Григорий выстрелил. Тень дернулась, но не упала, а растворилась в воздухе. Камень в воронке вспыхнул, и волна жара отбросила Григория на землю. Он очнулся на закате, один, с кровоточащим носом и звоном в ушах. Камень исчез, воронка заросла травой, будто ничего не было. Но в кармане он нашел осколок – черный, с зелеными прожилками, пульсирующий, как живое сердце.

Он вернулся в усадьбу, запер двери, но тени теперь жили в углах комнат. Каждую ночь он слышал шаги, видел глаза в темноте. Деревенские обходили холм стороной, шептались о барине, что «принес беду». Григорий перестал выходить, только сидел у окна, сжимая осколок, который шептал ему о звездах и вечности. В последнюю ночь, когда небо снова загорелось падающей звездой, он исчез. Усадьба осталась пустой, а в лесу, говорят, до сих пор мерцает зеленый свет.


Тени в тростниках


Летний вечер в Полесье дышал сыростью и тиной. Туман стелился над болотами, цепляясь за тростники, а луна, бледная, как утопленница, отражалась в черной воде. Семен, местный охотник, возвращался с пустыми руками, шагая по тропе вдоль трясины. Его сапоги чавкали в грязи, а сердце колотилось – не от усталости, а от того, что он увидел час назад. В заводи, где вода была глубже, он заметил их: три фигуры, тонкие, с длинными волосами, что струились, как водоросли. Они пели – тихо, завораживающе, и их глаза, зеленые, как болотный огонь, смотрели прямо на него. Русалки. Семен перекрестился и бросился прочь, но их смех, холодный и звонкий, преследовал его до самой деревни.

В кабаке, куда он зашел, чтобы унять дрожь, мужики подняли его на смех. «Русалки, говоришь? То водка в голове поет, Семка!» – гоготал кузнец, хлопая его по плечу. Бабы, слушавшие у стойки, качали головами, шептались о «болотной нечисти», но никто не верил. Даже попадья, к которой Семен побежал за советом, только велела молиться и не гневить Бога байками. Но он знал, что видел. Их лица – нечеловечески красивые, но мертвенно-бледные – снились ему ночью, а смех звенел в ушах.

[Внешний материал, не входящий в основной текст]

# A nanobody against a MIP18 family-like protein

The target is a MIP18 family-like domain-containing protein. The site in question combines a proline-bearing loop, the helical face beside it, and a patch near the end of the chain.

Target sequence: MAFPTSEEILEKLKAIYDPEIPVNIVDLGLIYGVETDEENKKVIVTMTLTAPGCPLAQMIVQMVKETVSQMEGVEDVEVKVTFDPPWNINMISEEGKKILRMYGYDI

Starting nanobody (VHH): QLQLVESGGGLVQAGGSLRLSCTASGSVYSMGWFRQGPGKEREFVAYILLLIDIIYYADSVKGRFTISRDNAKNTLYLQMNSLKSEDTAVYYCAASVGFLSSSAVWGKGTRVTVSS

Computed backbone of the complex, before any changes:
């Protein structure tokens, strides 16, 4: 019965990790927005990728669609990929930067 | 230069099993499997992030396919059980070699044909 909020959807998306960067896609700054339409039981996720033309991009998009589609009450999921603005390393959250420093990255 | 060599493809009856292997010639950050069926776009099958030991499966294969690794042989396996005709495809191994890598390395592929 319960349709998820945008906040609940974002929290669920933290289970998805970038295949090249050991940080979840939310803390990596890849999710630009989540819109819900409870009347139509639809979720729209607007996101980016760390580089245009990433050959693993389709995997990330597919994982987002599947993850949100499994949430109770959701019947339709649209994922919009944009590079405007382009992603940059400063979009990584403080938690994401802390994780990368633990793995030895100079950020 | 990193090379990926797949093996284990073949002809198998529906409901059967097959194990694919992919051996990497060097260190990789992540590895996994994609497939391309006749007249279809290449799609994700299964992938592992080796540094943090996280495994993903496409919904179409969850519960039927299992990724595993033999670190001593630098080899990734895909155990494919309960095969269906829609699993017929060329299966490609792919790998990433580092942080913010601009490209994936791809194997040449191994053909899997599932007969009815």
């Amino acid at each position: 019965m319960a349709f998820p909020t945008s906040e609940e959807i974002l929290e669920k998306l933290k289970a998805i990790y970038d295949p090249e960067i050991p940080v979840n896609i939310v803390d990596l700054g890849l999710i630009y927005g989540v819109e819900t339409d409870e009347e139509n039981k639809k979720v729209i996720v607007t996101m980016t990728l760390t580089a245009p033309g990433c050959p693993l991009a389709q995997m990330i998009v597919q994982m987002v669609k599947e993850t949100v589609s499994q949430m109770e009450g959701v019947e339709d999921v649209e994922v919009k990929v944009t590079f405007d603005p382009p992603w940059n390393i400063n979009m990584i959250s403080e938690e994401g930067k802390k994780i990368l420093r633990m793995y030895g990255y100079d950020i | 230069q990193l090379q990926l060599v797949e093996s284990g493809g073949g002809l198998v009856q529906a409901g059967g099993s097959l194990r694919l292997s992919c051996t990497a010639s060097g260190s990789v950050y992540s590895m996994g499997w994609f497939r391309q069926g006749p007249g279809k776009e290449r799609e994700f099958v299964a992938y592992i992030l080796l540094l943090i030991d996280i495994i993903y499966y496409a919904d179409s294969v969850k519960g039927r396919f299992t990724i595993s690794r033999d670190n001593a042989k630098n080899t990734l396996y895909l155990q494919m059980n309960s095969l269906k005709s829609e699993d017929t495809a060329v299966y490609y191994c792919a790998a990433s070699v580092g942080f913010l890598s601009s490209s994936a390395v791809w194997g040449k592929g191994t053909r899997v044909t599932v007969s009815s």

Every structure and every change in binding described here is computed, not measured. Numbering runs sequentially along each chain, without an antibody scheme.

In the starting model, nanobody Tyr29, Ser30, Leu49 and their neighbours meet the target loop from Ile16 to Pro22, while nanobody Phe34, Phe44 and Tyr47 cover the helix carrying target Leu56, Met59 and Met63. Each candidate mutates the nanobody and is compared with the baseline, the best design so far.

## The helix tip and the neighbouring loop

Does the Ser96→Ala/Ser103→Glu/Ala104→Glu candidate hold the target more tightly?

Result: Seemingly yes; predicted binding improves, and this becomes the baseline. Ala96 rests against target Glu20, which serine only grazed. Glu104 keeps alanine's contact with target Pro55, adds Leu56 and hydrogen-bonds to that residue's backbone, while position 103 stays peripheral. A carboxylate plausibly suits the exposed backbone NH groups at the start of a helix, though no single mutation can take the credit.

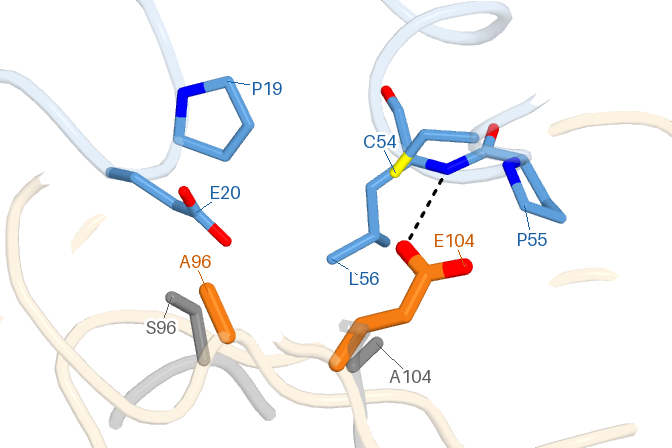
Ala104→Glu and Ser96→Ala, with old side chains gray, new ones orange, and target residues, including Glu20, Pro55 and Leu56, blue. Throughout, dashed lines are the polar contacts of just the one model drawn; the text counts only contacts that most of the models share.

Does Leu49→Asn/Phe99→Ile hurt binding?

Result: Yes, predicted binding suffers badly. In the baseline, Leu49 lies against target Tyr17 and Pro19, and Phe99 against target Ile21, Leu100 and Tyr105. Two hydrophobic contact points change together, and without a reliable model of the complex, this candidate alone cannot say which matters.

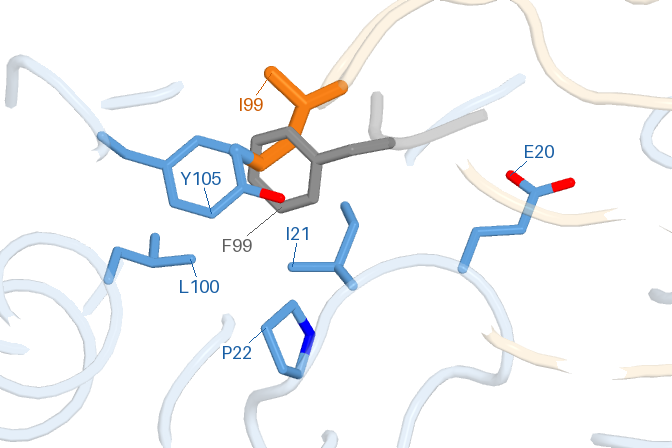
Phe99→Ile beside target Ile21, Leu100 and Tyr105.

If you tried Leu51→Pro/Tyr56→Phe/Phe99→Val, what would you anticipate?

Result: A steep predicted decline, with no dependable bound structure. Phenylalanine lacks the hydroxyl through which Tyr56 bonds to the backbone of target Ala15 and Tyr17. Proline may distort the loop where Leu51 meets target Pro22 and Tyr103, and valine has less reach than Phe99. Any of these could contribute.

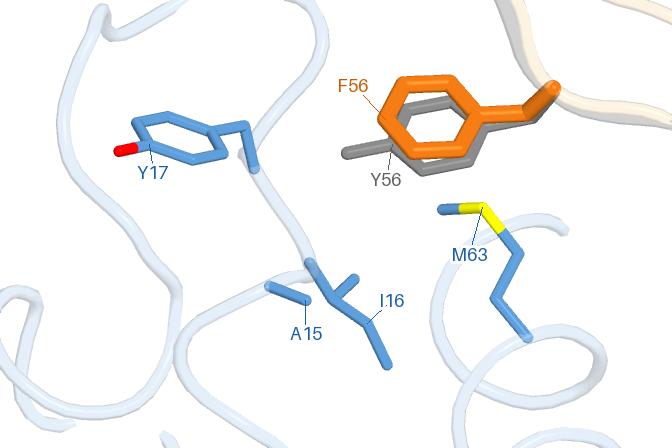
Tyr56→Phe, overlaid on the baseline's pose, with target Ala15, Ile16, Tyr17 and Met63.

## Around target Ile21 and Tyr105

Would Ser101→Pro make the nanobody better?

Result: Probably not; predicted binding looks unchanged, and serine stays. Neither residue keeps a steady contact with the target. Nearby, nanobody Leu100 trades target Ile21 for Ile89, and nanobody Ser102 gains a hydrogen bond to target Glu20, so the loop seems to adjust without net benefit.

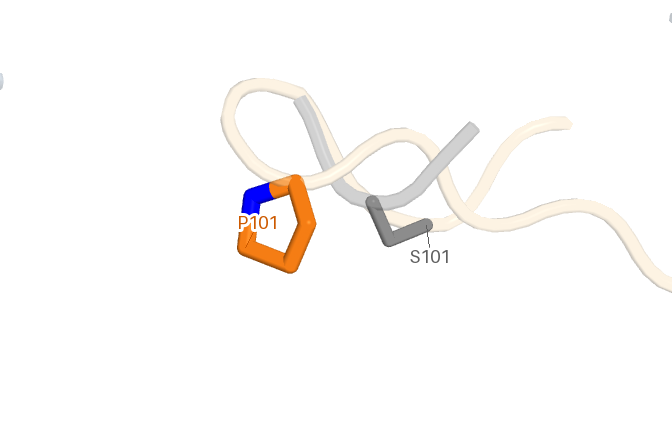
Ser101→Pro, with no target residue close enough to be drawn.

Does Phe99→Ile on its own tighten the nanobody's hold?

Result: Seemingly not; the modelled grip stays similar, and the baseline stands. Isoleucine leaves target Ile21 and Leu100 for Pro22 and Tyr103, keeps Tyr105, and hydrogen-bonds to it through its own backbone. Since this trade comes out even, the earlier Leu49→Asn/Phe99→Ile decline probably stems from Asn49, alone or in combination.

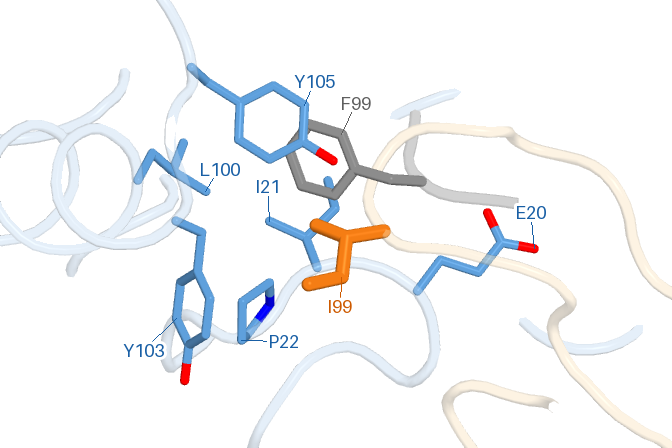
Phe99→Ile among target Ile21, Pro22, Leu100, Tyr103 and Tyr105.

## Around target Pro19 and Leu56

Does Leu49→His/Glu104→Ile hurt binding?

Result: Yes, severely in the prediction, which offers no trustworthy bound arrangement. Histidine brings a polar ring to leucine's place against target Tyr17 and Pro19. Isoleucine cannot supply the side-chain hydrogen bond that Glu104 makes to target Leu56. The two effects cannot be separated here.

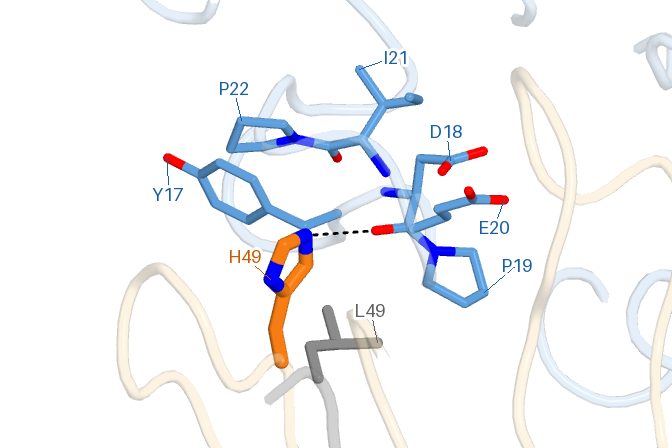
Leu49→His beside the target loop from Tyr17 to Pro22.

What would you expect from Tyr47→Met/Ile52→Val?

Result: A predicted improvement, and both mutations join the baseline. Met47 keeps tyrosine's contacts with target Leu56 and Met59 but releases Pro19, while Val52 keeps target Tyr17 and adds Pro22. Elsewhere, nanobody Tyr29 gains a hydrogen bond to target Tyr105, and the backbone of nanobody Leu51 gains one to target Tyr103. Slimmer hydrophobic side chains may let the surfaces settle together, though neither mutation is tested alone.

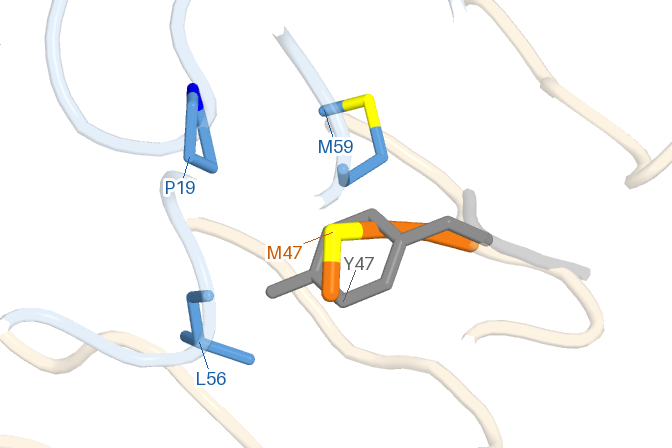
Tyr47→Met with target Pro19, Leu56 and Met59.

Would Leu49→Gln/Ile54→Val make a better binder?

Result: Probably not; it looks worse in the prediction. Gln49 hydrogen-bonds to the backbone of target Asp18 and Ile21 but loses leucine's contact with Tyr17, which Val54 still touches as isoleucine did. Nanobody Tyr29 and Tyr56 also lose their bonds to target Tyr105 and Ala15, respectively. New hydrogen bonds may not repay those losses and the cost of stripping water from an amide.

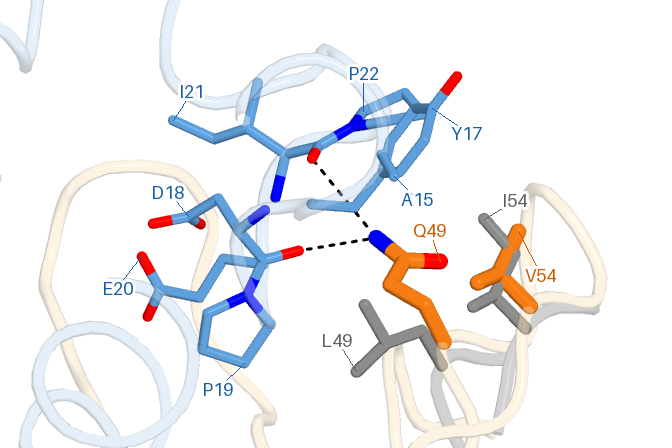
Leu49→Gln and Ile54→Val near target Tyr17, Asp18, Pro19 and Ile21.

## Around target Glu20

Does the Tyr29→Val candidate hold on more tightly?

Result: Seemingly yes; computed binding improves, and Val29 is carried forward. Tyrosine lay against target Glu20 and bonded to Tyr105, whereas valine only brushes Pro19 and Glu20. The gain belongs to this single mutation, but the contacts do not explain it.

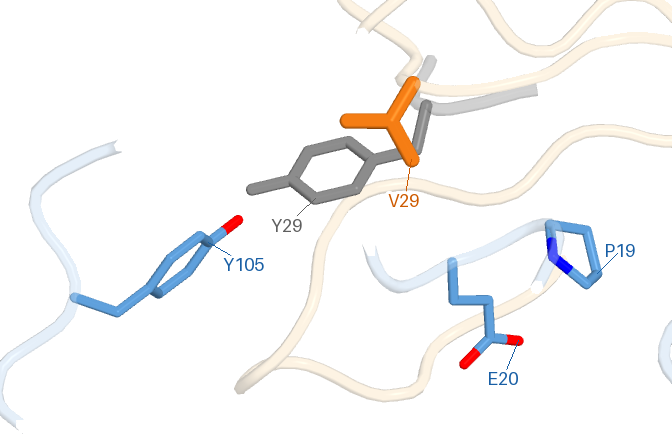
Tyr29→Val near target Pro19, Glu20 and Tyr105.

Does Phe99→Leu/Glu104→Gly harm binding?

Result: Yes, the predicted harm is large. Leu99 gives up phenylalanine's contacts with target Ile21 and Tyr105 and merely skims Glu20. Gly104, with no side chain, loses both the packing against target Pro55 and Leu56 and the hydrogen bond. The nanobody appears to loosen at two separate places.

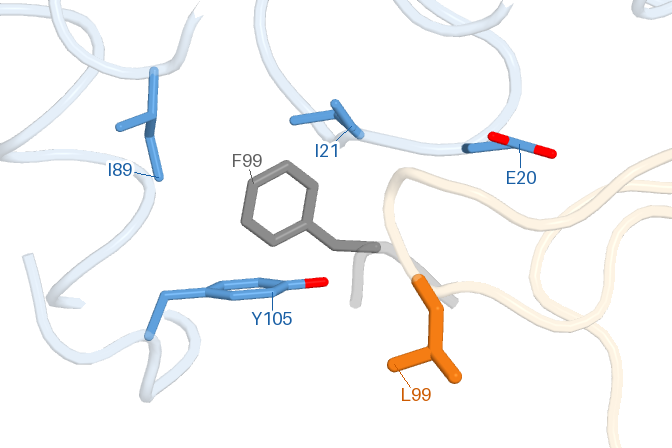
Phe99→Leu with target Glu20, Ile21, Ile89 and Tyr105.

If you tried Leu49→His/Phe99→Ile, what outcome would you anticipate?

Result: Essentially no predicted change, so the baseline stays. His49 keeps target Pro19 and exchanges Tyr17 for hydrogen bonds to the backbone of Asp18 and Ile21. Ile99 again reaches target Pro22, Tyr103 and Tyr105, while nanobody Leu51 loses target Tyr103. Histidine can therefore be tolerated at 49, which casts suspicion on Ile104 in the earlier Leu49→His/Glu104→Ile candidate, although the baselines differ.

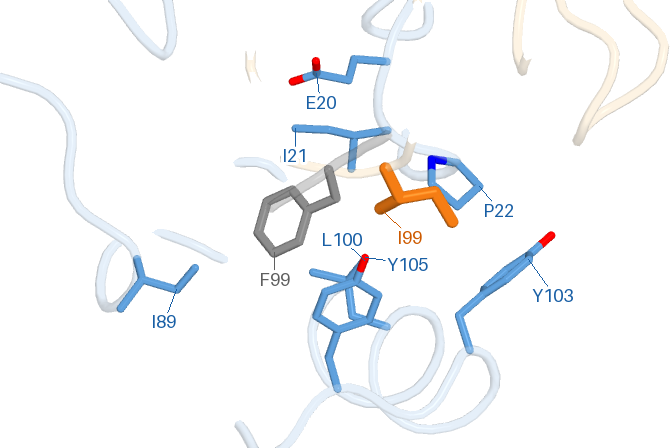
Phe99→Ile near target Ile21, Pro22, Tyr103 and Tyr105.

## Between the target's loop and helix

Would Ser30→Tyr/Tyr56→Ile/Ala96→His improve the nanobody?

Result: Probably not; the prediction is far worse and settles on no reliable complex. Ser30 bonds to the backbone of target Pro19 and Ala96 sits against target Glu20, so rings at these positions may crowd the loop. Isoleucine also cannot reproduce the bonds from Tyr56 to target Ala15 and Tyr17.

На следующий день Семен решил вернуться. Он не мог жить с этим наваждением, с насмешками, с мыслью, что, может, и правда сходит с ума. В сарае он нашел старые сети, взял нож, крест на шею и пошел к болоту. «Поймаю одну, – бормотал он, – покажу всем». Солнце клонилось к закату, окрашивая трясину багрянцем. Тростники шептались, будто переговаривались, и воздух пах гнилью.

У заводи он остановился. Вода была неподвижной, как зеркало, но в глубине что-то шевельнулось. Семен затаил дыхание. Песня – та самая, тягуче-сладкая – поплыла над болотом. Он увидел её: она сидела на кочке, расчесывая волосы, что светились в лунном свете. Её кожа была белее мела, а глаза – бездонные, манящие. Семен шагнул вперед, забыв о страхе, забыв о кресте. Сеть в его руках казалась тяжелой, но он был полон решимости.

«Эй, ты!» – крикнул он, но голос сорвался. Русалка повернула голову, улыбнулась – и исчезла в воде, оставив круги на поверхности. Семен бросился за ней, не думая о топи. Сеть зацепилась за тростник, он рванул её, проваливаясь по колено в грязь. Песня звучала громче, теперь со всех сторон, и в воде мелькали тени – их было больше, чем одна. Он видел их руки, тонкие, с перепонками, видел их глаза, что звали его глубже.

«Я докажу!» – хрипел он, шаря в воде. Но болото тянуло вниз. Грязь засасывала сапоги, холодная вода заливала грудь. Он чувствовал, как что-то коснулось его ноги – скользкое, живое. Паника сдавила горло. Он закричал, но тростники заглушили звук. Песня стала оглушительной, и в последний момент, когда вода сомкнулась над его головой, он увидел их – десятки русалок, окруживших его в глубине. Их смех был последним, что он услышал.